Having considered the issue of recognition of the appellant by PW1 and in view of what we have said on evidence of recovery of the stolen items, we are of the view that the conviction of the appellant is safe and proper. We think he was properly convicted on the strength of the evidence of PW1, PW2 and PW4 who narrated the circumstances that led to the arrest of the appellant and subsequently the recovery of all the items and monies stolen from the complainant. The complainant was firm and categorical that she had been attacked and robbed by her neighbour whose name she gave out to her husband PW3 who in turn shared that information with PW2 and PW4. As a result the appellant was arrested and all the items stolen from PW1 recovered.
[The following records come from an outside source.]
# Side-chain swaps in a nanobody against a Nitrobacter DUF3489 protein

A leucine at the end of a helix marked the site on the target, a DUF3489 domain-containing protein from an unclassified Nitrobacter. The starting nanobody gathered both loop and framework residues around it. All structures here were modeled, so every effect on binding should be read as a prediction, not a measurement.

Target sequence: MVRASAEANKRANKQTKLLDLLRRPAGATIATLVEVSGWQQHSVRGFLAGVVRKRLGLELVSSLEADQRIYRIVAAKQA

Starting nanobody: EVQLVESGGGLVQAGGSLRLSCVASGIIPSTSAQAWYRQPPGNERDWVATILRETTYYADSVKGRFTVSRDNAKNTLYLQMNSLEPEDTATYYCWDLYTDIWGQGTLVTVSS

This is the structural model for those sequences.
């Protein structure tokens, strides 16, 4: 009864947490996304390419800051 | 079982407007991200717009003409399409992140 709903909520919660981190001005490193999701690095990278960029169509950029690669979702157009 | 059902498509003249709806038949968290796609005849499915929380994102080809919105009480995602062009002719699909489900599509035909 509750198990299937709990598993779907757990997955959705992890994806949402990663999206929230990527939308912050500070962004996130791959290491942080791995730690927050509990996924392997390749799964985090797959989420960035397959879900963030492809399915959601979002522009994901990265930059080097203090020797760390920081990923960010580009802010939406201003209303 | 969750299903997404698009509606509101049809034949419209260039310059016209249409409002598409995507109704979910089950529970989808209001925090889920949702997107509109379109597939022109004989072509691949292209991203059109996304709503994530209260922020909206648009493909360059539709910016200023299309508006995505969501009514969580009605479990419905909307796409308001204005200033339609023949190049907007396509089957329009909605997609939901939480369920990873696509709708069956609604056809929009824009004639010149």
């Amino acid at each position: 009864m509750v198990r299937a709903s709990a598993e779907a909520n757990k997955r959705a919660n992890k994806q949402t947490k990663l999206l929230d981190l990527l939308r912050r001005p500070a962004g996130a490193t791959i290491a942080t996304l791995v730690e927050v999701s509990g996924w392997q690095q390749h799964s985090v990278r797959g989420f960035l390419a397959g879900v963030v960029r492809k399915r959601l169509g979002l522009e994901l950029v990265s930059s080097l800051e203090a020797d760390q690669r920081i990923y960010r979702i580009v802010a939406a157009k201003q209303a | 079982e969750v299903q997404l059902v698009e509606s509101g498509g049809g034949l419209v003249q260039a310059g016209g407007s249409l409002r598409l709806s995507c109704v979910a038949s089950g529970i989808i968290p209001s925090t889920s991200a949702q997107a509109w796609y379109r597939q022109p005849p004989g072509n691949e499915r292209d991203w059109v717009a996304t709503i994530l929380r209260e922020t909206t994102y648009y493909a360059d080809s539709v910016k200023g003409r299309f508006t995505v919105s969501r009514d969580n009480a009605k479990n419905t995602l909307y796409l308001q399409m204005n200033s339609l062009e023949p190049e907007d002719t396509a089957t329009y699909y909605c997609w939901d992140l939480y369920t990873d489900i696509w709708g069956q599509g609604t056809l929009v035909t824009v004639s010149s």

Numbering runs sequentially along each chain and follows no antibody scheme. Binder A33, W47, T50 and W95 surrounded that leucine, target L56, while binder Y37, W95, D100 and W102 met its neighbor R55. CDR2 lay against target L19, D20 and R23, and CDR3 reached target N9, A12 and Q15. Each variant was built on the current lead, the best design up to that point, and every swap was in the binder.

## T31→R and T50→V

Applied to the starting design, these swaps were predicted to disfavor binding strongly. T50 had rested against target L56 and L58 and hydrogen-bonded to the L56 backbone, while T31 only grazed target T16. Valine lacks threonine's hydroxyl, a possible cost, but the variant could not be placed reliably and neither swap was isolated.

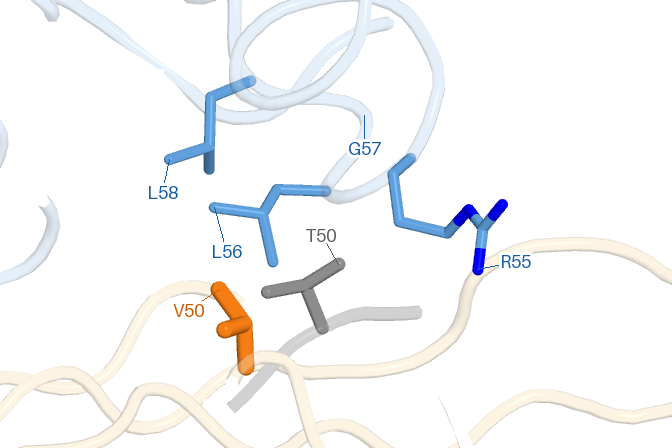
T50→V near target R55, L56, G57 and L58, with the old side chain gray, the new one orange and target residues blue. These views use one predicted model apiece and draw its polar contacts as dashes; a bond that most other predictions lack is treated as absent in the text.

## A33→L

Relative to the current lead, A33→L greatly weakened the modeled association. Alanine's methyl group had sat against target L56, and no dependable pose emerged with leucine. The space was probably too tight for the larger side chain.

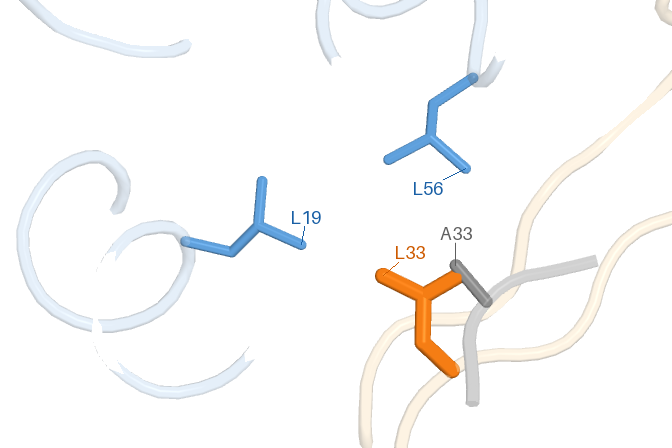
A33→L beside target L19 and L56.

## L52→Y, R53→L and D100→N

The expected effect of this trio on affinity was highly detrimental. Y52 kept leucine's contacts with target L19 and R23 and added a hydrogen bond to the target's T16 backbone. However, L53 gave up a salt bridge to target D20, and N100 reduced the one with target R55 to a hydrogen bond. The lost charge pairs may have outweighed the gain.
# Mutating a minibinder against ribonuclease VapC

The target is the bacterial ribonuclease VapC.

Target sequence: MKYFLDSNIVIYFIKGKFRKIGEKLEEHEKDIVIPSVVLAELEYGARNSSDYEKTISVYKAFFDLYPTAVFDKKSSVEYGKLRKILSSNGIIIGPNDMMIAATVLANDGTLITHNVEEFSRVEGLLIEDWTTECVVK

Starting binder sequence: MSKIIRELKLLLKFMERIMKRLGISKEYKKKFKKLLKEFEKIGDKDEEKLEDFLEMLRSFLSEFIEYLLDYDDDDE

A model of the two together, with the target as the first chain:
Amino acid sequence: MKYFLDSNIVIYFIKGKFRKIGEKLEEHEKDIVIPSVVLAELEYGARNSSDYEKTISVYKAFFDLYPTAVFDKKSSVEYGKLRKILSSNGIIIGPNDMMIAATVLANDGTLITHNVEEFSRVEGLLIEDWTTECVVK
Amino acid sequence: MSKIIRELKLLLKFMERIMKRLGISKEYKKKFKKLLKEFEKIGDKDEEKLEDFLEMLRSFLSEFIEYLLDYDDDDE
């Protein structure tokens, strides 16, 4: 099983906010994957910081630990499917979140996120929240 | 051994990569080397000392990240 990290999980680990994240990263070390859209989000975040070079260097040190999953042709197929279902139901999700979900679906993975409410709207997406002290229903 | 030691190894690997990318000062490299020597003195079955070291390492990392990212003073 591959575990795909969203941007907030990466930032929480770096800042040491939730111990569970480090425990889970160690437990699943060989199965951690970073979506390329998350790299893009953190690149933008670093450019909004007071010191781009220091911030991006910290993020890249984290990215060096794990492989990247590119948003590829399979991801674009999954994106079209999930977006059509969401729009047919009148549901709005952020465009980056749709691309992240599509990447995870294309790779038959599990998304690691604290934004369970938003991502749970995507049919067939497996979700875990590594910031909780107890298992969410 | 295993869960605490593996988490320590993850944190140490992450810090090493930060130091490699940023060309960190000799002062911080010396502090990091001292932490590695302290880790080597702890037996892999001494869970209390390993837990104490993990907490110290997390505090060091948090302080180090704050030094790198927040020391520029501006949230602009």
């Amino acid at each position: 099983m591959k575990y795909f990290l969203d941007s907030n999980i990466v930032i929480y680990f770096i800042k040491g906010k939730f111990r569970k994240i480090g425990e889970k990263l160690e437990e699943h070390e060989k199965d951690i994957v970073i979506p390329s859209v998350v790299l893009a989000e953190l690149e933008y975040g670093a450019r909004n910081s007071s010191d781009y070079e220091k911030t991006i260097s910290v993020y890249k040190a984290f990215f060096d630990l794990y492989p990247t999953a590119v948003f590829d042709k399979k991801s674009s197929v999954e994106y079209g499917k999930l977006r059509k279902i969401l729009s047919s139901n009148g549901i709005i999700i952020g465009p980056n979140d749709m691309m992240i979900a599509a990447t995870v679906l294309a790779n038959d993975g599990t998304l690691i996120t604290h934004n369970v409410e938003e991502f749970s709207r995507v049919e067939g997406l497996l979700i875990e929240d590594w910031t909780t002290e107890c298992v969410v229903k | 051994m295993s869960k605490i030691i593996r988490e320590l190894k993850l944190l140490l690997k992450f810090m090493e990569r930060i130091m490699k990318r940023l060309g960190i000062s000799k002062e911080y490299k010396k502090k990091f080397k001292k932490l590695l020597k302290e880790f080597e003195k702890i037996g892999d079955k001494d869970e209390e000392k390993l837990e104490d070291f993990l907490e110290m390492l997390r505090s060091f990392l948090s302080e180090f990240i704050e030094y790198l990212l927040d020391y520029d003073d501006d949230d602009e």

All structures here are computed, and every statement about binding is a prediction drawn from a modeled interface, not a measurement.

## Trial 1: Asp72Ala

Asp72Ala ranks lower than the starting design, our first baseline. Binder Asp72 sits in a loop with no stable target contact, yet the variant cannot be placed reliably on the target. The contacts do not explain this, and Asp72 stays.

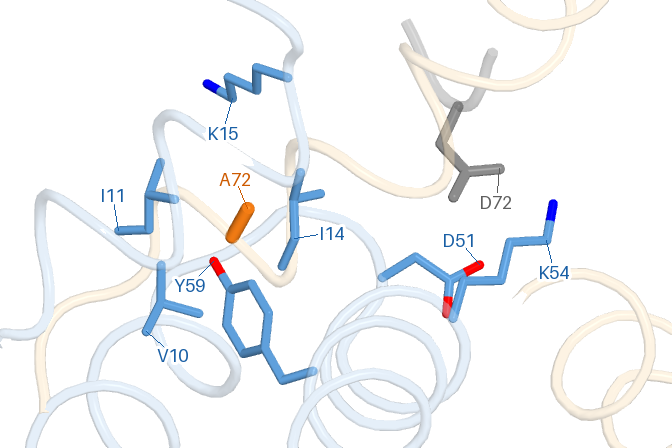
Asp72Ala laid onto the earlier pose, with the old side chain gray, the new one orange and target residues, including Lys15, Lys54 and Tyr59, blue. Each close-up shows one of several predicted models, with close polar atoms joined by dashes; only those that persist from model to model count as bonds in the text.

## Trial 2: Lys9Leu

We think the evidence against the appellant is overwhelming and cannot be a basis to fault the decision of the trial court. The totality of the evidence of PW1, PW2, PW3 and PW4 gives one conclusion that the appellant was involved in the robbery that took place on 31st May 2007 against PW1. He was properly recognized, his names were given to police officers PW2 and PW4, and he was arrested after PW3 pointed out his house to the police officers. Upon arrest a search was conducted by PW2 and PW4 and a mobile phone stolen a few hours from PW1 was recovered from his right hand pocket trouser. He gave no explanation of how he came into possession of that mobile phone and the inference we make is that he was the thief and/or robber who attacked PW1. It is also clear that the appellant led police officers PW2 and PW4 to the house of his co-accused persons where the other stolen items were recovered from.
In the premises we think the appellant was convicted on sound evidence. We therefore, come to the conclusion that his appeal has no merit and it is hereby dismissed.
Dated, signed and delivered at Nairobithis 24th day of September, 2008.